Reading other women's experiences in the Everyday Sexism book made me incredibly depressed because I never realised how wide a problem it was, but it also made me feel angry and empowered to want to 'do' something about it as well. Interspersed with the factual accounts are shocking statistics and Bates' does a fantastic job of addressing the issues of why we all need to learn and respect the values of consent and personal boundaries and we need to recognise that assault can come in any form where you have not consented to it happening to you.
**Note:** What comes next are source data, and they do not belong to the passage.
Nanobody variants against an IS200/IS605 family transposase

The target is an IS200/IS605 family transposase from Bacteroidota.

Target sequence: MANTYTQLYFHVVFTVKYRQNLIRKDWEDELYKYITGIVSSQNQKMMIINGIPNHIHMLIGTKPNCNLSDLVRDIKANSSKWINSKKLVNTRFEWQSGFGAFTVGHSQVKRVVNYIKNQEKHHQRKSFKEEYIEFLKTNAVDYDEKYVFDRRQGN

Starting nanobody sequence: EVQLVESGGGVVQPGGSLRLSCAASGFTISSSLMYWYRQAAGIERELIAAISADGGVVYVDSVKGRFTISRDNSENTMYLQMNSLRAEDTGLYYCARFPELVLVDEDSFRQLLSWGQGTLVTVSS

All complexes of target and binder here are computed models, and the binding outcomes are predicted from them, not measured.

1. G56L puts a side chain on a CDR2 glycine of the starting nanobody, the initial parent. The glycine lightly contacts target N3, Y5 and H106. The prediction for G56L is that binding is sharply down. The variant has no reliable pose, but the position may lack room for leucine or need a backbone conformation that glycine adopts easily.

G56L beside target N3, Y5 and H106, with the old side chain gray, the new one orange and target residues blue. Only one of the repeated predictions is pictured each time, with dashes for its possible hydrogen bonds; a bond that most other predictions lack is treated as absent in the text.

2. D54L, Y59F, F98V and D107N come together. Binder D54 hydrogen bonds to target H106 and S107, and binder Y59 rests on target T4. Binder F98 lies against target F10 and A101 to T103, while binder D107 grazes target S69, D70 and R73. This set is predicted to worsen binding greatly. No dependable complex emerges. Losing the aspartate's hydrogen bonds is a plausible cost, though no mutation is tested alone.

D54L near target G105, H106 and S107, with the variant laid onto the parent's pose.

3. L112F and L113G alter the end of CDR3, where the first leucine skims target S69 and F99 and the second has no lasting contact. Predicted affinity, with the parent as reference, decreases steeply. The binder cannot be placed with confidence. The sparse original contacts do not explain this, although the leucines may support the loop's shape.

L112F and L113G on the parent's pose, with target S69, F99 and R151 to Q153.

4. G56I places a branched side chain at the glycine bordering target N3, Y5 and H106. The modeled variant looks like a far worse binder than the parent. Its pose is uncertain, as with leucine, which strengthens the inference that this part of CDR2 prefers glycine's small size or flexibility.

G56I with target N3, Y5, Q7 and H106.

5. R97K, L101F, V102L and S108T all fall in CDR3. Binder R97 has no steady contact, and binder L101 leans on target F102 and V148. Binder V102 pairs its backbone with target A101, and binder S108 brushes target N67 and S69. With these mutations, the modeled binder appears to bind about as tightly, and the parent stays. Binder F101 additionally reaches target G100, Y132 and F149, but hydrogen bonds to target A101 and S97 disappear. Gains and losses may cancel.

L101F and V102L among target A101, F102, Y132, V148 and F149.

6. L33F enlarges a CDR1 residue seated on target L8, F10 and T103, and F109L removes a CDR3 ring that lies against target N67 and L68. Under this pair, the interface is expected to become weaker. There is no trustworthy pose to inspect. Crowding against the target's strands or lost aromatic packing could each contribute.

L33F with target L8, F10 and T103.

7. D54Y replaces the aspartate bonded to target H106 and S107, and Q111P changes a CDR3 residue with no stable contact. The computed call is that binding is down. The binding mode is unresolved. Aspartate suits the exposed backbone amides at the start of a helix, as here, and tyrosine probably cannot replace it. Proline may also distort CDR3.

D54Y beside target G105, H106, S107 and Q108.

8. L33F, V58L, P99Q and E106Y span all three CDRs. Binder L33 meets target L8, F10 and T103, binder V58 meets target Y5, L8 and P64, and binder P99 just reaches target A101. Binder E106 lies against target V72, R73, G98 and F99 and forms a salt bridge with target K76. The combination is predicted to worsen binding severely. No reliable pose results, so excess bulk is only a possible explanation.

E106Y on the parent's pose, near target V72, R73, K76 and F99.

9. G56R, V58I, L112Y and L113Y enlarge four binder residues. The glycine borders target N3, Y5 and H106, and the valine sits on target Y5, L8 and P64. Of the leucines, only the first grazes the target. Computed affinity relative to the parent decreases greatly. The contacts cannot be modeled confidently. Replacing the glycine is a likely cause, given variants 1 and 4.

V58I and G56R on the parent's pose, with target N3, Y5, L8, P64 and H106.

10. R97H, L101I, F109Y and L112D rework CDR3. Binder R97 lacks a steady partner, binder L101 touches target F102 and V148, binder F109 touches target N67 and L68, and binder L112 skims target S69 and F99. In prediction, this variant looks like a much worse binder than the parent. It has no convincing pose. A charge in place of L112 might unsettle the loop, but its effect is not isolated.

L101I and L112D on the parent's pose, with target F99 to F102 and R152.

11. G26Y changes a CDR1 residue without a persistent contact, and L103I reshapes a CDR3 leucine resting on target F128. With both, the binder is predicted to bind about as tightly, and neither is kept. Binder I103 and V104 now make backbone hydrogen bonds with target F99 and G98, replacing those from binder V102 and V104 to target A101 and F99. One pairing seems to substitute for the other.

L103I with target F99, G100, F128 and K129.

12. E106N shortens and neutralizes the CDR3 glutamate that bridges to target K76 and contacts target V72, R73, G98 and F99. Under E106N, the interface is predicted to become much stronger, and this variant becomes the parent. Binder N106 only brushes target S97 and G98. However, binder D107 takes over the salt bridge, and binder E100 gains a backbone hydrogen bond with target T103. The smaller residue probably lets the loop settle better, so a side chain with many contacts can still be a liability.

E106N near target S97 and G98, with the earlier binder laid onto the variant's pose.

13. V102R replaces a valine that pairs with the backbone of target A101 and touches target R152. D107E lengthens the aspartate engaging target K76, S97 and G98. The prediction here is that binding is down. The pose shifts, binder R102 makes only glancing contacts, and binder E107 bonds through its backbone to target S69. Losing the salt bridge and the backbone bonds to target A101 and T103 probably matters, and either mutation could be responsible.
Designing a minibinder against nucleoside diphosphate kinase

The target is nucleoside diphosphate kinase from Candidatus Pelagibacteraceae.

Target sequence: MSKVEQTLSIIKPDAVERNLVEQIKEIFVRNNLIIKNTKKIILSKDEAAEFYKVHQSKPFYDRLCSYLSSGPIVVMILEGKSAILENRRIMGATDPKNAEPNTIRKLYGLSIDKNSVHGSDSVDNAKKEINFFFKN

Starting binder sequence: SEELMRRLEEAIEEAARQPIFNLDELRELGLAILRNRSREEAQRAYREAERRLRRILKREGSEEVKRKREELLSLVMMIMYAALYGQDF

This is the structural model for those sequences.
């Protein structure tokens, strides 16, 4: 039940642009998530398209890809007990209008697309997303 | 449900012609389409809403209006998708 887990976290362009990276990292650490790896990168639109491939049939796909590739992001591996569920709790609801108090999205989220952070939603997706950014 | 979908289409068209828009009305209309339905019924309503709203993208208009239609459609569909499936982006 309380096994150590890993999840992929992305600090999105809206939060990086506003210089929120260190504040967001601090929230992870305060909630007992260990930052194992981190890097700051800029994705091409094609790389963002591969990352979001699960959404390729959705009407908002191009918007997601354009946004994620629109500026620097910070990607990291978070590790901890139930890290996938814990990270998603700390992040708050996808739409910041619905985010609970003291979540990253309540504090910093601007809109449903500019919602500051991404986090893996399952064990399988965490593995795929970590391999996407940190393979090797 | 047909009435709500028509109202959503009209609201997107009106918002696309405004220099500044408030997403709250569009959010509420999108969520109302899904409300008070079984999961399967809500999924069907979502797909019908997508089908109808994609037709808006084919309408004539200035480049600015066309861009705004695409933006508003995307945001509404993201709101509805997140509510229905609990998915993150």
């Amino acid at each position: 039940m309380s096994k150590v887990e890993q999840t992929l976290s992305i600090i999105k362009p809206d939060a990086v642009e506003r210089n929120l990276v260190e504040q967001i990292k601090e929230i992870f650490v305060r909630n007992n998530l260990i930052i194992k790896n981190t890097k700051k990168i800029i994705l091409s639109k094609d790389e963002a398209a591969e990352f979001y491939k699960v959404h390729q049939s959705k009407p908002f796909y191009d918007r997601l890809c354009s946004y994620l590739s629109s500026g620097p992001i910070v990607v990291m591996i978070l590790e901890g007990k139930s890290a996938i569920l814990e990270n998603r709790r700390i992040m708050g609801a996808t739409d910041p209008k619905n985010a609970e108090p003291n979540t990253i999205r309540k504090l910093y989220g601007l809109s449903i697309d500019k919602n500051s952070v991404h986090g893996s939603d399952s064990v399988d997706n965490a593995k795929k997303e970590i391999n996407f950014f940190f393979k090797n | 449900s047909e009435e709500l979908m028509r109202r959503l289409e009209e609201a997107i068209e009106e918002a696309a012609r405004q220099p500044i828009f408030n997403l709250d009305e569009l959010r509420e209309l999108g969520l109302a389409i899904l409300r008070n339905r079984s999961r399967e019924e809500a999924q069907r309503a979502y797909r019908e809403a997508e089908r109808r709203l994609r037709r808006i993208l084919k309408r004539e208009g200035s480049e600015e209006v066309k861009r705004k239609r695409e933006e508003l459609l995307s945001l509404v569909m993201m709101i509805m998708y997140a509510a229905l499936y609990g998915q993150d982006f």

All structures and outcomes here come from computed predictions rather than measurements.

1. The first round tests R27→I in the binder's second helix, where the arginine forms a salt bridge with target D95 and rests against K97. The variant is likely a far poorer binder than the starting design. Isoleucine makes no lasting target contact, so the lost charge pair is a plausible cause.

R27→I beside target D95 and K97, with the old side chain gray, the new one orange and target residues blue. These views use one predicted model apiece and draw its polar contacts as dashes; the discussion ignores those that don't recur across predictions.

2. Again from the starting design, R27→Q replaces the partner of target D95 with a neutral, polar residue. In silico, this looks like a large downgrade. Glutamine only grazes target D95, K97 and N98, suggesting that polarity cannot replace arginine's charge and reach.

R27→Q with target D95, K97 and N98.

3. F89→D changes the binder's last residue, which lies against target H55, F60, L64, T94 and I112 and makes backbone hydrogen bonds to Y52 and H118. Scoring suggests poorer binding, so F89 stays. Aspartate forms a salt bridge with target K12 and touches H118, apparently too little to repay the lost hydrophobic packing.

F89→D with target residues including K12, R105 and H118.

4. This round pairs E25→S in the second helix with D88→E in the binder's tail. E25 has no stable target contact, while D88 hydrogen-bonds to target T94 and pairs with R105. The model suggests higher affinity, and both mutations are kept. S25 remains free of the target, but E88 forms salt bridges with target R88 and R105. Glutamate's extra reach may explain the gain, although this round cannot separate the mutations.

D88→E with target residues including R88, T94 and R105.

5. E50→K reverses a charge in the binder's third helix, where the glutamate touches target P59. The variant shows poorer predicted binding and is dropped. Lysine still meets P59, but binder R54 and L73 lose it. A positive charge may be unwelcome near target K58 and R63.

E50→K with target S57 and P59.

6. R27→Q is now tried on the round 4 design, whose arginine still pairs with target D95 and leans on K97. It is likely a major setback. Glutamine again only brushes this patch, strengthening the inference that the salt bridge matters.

The chapters are themed around a certain subject (e.g Women in Media, Young Women Learning, Women in Politics etc), very accessible to read, concise and to the point, whilst at the same time offering enough information to get your blood boiling. There's also a good chapter on men and what they can do to call out sexism when they see it and be part of the change because it's not going to happen on just one side. Things are certainly improving from when I was much younger and that was only 10 or 20 years ago, but there's so much more that needs to be done, so this is a book I would recommend to everyone.